(Records from a data source)

+ + +

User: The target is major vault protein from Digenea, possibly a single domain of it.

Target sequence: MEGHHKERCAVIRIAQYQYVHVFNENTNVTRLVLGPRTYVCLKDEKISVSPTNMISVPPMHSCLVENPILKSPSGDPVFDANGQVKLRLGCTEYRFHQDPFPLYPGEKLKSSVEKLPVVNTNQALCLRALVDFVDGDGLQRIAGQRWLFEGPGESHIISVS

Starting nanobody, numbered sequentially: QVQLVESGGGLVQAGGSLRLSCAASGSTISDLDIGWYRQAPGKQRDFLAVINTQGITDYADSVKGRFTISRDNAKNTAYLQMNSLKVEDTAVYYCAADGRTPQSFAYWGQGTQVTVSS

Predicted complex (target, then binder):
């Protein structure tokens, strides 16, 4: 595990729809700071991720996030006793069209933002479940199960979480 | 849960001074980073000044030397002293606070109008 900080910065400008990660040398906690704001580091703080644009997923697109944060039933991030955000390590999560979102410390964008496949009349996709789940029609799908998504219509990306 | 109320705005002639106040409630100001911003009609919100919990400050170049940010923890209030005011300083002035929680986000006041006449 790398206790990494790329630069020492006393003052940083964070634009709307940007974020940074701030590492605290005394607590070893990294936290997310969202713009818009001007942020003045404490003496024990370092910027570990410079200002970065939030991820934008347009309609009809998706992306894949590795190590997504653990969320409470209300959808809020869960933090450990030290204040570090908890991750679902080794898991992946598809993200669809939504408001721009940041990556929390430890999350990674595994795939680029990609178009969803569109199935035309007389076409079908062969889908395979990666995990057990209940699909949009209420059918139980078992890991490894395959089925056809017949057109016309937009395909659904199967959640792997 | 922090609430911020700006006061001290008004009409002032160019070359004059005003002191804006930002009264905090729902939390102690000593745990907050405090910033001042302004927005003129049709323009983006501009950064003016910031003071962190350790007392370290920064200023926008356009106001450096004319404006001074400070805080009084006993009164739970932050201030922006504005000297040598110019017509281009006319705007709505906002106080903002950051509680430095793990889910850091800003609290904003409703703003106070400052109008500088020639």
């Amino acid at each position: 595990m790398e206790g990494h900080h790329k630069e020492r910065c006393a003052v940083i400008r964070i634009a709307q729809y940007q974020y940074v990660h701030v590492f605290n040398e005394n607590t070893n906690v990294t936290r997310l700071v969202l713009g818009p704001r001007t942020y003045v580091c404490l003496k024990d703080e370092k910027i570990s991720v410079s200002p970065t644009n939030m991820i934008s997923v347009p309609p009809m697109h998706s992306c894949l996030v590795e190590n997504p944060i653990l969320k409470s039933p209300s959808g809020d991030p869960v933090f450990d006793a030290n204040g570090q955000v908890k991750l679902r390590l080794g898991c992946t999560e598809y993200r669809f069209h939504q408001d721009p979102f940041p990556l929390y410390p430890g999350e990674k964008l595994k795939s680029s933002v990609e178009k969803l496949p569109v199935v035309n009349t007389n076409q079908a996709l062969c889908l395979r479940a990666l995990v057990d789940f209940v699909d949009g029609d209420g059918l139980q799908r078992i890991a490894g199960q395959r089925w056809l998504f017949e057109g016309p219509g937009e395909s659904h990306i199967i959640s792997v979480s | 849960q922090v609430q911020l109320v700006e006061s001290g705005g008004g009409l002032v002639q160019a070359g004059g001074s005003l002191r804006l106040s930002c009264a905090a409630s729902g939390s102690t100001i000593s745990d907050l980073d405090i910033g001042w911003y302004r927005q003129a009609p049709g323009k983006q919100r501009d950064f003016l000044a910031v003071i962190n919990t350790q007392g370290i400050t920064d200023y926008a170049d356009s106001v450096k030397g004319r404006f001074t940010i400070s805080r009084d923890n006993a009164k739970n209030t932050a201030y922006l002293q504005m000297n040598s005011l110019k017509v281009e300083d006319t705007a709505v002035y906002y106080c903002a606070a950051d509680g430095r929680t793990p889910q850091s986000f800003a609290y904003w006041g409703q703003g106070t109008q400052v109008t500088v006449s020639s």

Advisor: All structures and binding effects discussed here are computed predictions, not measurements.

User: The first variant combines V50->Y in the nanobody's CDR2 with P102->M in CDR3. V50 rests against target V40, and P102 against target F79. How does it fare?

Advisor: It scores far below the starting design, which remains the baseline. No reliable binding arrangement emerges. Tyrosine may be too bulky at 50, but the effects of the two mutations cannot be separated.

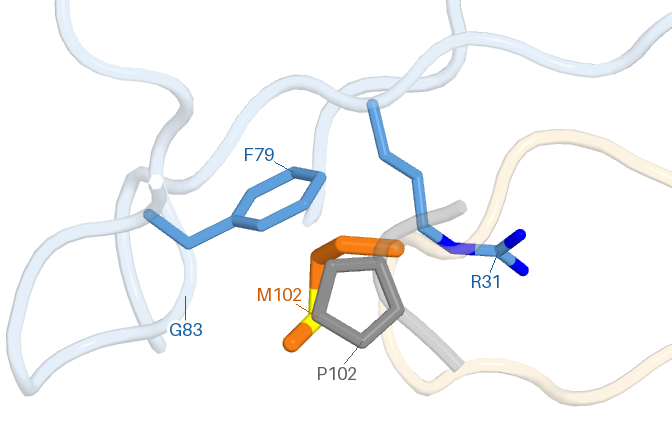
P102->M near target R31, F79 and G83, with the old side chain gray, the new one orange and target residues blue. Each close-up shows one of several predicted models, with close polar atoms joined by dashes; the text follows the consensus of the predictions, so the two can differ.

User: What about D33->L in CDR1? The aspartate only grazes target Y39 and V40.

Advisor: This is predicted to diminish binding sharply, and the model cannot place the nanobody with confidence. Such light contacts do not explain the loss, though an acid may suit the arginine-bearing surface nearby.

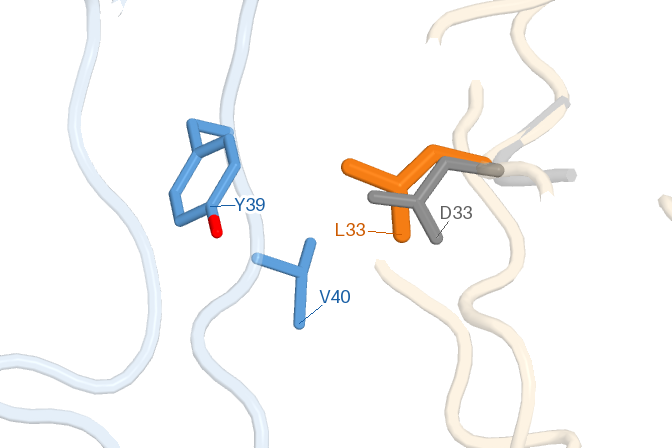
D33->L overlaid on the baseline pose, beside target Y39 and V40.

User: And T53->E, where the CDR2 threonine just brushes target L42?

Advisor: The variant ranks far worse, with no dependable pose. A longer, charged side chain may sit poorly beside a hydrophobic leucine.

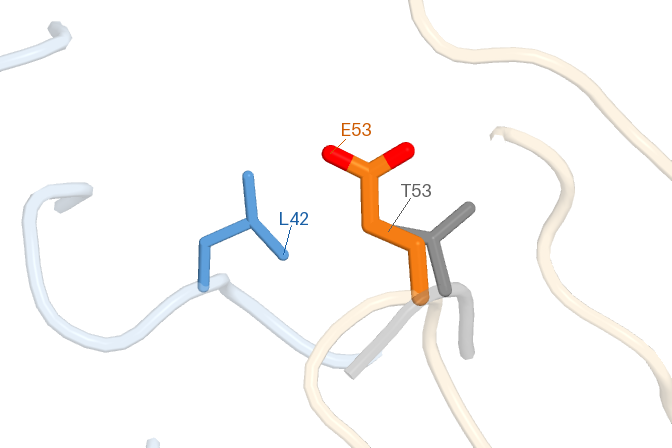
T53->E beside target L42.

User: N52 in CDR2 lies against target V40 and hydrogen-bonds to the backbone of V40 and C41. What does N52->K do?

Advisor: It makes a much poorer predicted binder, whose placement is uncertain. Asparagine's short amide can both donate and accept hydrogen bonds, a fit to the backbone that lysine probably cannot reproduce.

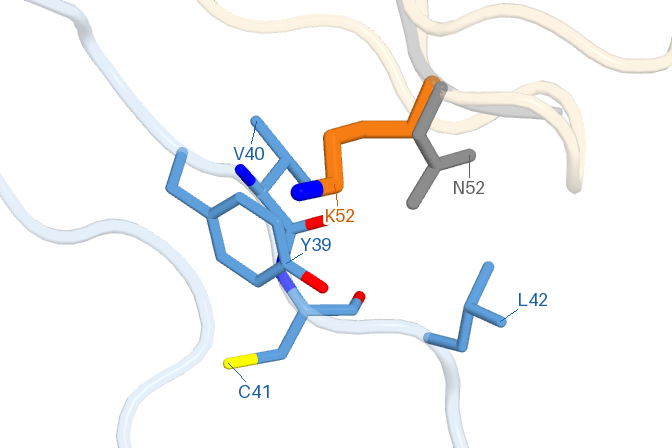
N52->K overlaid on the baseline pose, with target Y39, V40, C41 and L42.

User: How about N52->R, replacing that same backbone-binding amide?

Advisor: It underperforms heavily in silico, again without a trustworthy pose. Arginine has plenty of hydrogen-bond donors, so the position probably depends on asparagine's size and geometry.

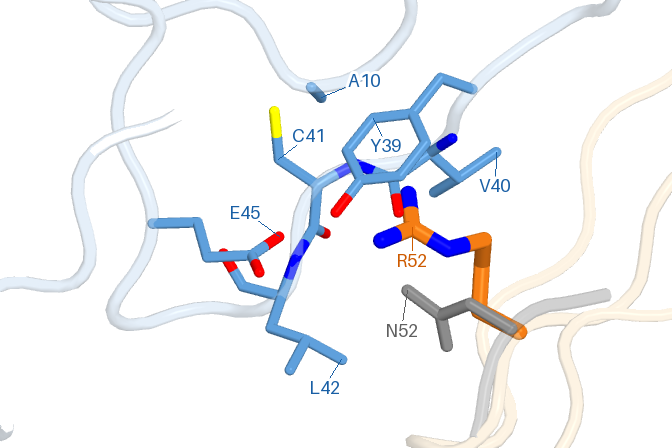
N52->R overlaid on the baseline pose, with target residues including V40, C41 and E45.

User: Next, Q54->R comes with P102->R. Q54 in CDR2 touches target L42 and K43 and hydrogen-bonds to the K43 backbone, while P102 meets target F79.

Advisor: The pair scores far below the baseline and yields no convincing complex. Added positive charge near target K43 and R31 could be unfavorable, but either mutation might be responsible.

+ + +

▸ **Task description**
Once you have identified the lines above that contain "Advisor", copy each of them.

▸ **Result of the exercise**
Advisor: All structures and binding effects discussed here are computed predictions, not measurements.
Advisor: It scores far below the starting design, which remains the baseline. No reliable binding arrangement emerges. Tyrosine may be too bulky at 50, but the effects of the two mutations cannot be separated.
Advisor: This is predicted to diminish binding sharply, and the model cannot place the nanobody with confidence. Such light contacts do not explain the loss, though an acid may suit the arginine-bearing surface nearby.
Advisor: The variant ranks far worse, with no dependable pose. A longer, charged side chain may sit poorly beside a hydrophobic leucine.
Advisor: It makes a much poorer predicted binder, whose placement is uncertain. Asparagine's short amide can both donate and accept hydrogen bonds, a fit to the backbone that lysine probably cannot reproduce.
Advisor: It underperforms heavily in silico, again without a trustworthy pose. Arginine has plenty of hydrogen-bond donors, so the position probably depends on asparagine's size and geometry.
Advisor: The pair scores far below the baseline and yields no convincing complex. Added positive charge near target K43 and R31 could be unfavorable, but either mutation might be responsible.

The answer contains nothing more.